Data to use =>
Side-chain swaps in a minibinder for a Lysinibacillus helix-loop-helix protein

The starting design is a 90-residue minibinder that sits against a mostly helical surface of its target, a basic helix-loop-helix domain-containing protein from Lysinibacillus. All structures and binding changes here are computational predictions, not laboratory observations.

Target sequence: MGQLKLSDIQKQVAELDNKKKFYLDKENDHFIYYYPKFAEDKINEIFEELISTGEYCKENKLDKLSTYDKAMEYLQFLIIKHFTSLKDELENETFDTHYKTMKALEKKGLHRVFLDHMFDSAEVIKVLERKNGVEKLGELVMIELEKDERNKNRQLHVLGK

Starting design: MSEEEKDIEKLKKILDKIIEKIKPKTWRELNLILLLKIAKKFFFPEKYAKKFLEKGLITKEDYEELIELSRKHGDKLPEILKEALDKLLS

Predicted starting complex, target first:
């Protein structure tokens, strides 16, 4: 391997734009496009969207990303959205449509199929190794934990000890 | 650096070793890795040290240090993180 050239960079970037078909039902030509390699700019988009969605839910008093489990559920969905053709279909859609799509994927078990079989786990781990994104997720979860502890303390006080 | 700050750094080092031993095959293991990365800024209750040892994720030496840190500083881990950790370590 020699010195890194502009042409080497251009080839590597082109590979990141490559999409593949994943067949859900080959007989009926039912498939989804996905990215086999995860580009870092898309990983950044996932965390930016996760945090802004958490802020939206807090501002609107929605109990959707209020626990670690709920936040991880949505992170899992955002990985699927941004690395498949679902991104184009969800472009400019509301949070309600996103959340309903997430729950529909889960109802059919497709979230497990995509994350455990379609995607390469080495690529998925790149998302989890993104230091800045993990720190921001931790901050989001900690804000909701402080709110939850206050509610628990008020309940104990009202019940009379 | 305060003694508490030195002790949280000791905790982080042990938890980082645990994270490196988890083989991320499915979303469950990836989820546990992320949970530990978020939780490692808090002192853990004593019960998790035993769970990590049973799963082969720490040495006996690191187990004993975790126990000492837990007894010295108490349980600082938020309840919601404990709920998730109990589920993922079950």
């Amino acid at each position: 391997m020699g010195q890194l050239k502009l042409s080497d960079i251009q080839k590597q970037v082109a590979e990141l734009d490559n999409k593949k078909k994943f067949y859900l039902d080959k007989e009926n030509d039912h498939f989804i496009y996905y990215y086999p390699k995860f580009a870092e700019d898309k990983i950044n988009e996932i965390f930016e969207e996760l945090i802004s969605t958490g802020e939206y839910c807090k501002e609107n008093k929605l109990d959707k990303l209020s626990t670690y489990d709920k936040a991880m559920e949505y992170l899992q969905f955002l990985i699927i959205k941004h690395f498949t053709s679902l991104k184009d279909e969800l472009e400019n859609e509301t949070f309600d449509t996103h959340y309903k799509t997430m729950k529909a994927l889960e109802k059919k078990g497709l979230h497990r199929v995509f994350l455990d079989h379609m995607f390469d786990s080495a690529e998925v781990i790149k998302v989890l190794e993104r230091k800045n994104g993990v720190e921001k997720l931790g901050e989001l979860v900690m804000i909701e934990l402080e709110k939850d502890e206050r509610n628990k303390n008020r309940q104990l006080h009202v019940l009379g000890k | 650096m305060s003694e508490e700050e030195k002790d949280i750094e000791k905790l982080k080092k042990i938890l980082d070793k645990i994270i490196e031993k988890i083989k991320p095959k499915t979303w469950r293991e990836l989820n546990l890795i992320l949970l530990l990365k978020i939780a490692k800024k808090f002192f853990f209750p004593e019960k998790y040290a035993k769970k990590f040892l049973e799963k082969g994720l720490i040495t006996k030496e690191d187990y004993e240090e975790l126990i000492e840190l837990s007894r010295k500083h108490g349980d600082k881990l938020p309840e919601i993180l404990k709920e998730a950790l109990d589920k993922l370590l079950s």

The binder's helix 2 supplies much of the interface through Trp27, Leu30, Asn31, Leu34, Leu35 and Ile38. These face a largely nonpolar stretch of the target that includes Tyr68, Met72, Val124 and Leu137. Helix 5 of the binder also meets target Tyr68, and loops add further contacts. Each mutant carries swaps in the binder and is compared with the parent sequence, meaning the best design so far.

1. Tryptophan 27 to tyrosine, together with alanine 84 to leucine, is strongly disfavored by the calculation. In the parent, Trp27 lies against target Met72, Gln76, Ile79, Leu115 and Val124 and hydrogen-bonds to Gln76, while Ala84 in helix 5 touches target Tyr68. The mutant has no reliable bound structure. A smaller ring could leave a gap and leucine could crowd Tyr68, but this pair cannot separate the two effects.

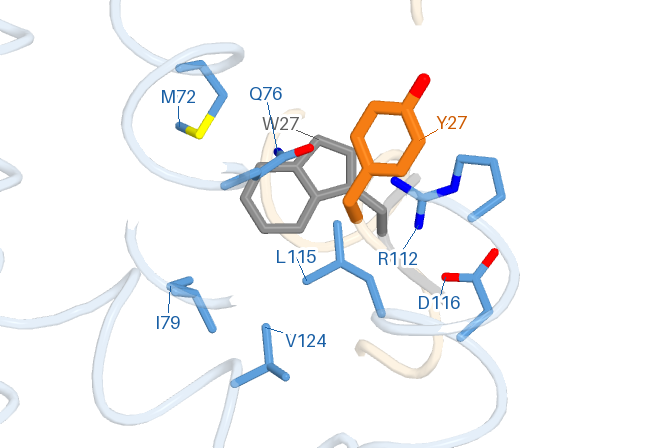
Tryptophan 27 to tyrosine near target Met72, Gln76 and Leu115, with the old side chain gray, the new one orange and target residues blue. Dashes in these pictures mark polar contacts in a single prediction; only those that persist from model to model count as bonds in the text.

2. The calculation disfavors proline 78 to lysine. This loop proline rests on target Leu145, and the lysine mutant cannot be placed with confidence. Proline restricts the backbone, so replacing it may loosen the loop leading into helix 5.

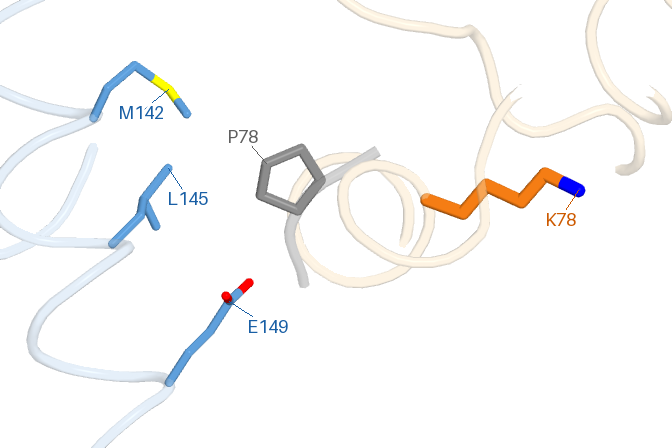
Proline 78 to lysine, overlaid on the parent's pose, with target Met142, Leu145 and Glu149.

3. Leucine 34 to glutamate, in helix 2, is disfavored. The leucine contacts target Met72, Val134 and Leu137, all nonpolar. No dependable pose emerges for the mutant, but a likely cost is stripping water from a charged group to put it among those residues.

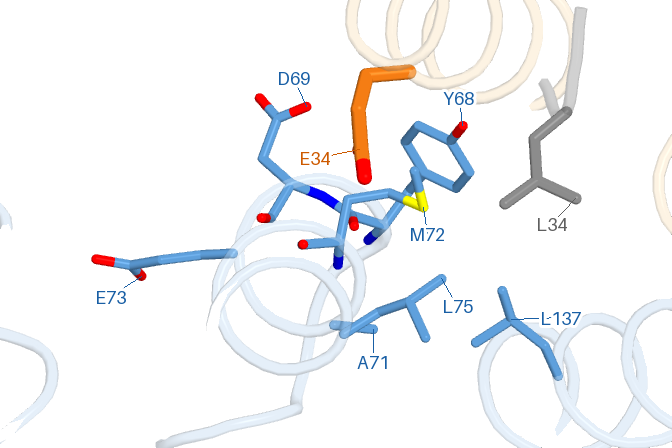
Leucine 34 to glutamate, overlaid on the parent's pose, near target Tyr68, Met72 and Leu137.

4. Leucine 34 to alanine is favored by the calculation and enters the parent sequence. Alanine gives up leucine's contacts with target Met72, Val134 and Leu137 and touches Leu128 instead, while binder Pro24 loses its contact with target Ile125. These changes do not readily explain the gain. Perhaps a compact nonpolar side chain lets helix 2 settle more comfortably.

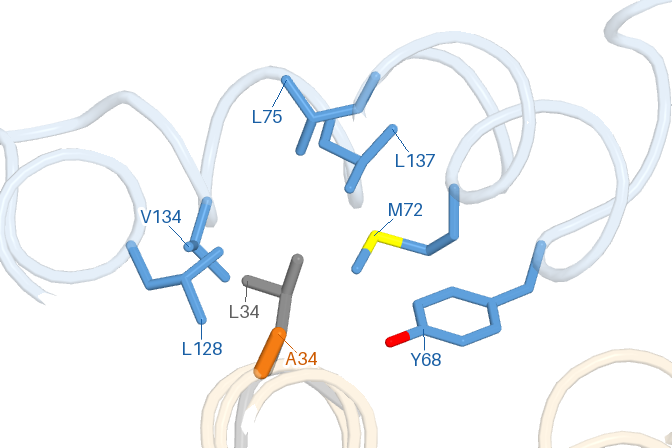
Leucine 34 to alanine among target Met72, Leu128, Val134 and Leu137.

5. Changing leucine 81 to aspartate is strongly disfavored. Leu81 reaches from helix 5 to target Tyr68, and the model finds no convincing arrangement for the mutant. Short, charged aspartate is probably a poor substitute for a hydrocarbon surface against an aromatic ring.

Problem requirements => Where does the word "glutamate" appear in the listing? List each line that holds it.

Task solution =>
3. Leucine 34 to glutamate, in helix 2, is disfavored. The leucine contacts target Met72, Val134 and Leu137, all nonpolar. No dependable pose emerges for the mutant, but a likely cost is stripping water from a charged group to put it among those residues.
Leucine 34 to glutamate, overlaid on the parent's pose, near target Tyr68, Met72 and Leu137.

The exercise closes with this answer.